Abstract

The conductor-like screening model for realistic solvation (COSMO-RS) was introduced 20 years ago and meanwhile has become an important tool for the prediction of fluid phase equilibrium properties. Starting from quantum chemical information about the surface polarity of solutes and solvents, it solves the statistical thermodynamics of molecules in liquid phases by the very efficient approximation of independently pairwise interacting surfaces, which meanwhile was shown to be equivalent to Guggenheim's quasi-chemical theory.
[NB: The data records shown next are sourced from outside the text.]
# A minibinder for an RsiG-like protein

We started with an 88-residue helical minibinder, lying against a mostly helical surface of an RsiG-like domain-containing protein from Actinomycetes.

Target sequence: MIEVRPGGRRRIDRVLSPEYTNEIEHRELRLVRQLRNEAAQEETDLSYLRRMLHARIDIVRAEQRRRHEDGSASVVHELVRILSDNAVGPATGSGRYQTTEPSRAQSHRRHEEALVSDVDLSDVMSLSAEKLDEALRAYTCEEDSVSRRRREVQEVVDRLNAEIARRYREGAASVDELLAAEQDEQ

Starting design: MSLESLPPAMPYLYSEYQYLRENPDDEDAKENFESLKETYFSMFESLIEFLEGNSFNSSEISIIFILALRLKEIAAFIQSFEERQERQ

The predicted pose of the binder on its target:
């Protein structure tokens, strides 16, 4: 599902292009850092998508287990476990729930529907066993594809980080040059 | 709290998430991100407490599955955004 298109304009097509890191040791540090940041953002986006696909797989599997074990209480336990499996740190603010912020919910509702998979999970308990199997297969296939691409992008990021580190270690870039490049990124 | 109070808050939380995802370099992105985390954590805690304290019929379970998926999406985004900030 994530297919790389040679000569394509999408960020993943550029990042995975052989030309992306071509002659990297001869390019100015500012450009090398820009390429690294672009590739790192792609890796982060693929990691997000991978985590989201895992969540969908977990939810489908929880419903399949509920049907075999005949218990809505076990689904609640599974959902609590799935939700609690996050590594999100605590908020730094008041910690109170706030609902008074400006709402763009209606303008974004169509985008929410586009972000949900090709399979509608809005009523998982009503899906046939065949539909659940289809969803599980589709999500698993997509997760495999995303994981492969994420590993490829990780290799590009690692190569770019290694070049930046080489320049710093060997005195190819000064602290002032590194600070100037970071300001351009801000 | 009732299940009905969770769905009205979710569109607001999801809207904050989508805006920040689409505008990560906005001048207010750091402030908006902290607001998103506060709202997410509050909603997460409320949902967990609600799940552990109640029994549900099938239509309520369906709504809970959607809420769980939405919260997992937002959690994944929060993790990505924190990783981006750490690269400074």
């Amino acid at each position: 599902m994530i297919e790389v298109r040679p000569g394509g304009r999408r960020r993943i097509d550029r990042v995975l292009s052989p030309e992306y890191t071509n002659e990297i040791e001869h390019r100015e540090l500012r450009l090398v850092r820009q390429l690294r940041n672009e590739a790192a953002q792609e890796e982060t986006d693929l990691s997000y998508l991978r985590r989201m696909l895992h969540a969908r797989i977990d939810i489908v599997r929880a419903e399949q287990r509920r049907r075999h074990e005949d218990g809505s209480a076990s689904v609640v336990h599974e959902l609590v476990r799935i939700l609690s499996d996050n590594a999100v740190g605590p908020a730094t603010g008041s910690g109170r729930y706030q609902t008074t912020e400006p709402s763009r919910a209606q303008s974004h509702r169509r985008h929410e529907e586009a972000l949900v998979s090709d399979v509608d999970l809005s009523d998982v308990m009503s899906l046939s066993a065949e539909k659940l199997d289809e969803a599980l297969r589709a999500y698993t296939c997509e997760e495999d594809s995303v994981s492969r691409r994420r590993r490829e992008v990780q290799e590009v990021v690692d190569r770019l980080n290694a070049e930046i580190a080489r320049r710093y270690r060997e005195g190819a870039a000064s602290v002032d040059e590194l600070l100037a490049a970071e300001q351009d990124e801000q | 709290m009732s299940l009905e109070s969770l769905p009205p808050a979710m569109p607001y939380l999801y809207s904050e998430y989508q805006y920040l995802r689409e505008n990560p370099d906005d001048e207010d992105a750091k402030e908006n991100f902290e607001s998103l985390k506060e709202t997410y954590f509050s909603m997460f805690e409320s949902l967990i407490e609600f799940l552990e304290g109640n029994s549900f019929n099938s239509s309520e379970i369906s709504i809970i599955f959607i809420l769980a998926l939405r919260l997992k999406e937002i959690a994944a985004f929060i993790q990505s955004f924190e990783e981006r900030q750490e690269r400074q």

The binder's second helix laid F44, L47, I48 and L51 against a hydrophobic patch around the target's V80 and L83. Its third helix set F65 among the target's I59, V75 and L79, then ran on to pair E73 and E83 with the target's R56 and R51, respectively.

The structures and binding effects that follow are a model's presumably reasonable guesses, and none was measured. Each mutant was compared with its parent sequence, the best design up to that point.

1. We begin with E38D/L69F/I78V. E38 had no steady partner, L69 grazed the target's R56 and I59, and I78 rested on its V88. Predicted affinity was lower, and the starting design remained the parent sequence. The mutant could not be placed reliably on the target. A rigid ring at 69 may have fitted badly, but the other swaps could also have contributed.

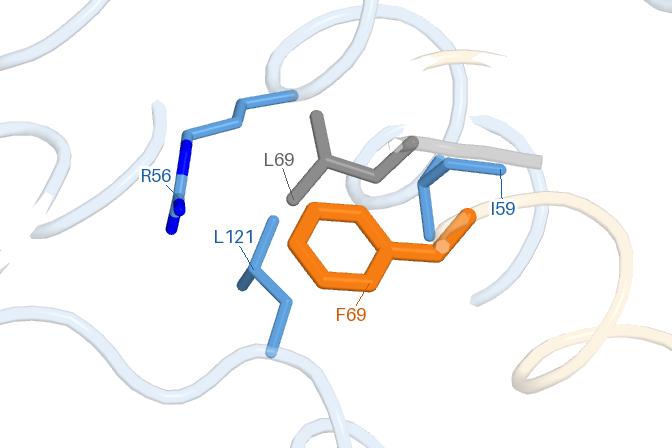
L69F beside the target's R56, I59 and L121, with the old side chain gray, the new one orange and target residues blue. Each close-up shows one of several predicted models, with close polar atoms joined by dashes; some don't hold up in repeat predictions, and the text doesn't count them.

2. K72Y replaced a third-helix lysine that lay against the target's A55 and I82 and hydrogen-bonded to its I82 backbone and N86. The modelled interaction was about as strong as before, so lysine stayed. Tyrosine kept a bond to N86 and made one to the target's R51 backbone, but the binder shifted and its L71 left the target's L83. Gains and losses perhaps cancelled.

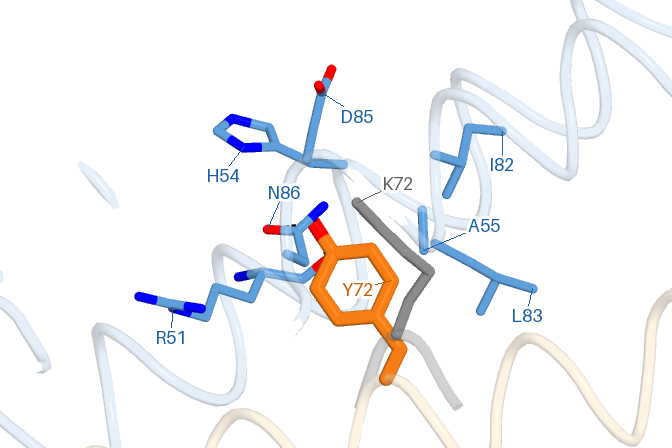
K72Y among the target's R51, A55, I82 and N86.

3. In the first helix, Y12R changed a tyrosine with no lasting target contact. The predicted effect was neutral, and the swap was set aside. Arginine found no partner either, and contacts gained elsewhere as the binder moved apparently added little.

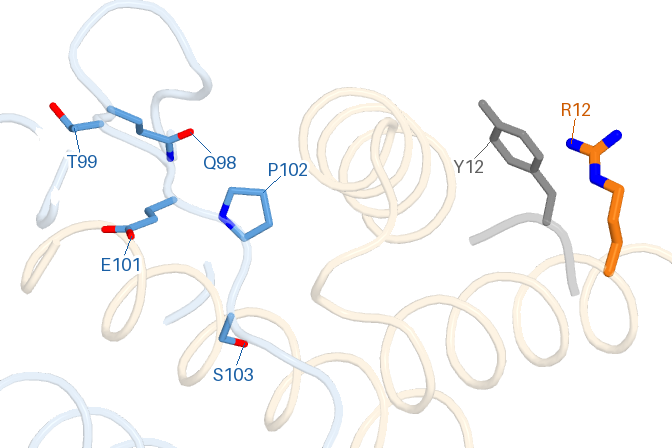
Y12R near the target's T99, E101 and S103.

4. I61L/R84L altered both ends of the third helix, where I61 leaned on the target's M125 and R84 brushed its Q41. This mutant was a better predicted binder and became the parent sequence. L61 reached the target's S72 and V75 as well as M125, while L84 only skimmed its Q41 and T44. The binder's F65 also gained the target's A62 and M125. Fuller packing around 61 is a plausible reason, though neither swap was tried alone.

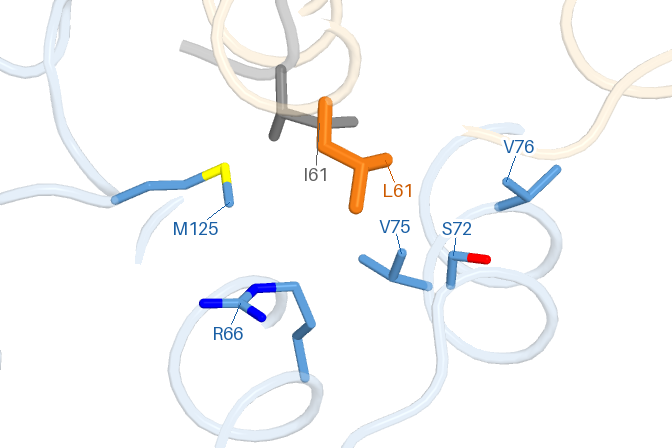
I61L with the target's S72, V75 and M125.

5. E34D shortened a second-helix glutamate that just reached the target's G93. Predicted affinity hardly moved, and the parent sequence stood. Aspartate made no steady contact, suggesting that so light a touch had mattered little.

One of the basic limitations of COSMO-RS, as of any quasi-chemical model, is the neglect of neighbor information, i.e., of local correlations of surface types on the molecular surface. In this paper we present the completely novel concept of using the first-order COSMO-RS contact probabilities for the construction of local surface correlation functions. These are fed as an entropic correction for the pair interactions into a second COSMO-RS self-consistency loop, which yields new contact probabilities, enthalpies, free energies and activity coefficients recovering much of the originally lost neighbor effects. By a novel analytic correction for concentration dependent interactions, the resulting activity coefficients remain exactly Gibbs-Duhem consistent. The theory is demonstrated on the example of a lattice Monte Carlo fluid of dimerizing pseudomolecules. In this showcase the strong deviations of the lattice Monte Carlo fluid from quasi-chemical theory are almost perfectly reproduced by COSMO-RSC.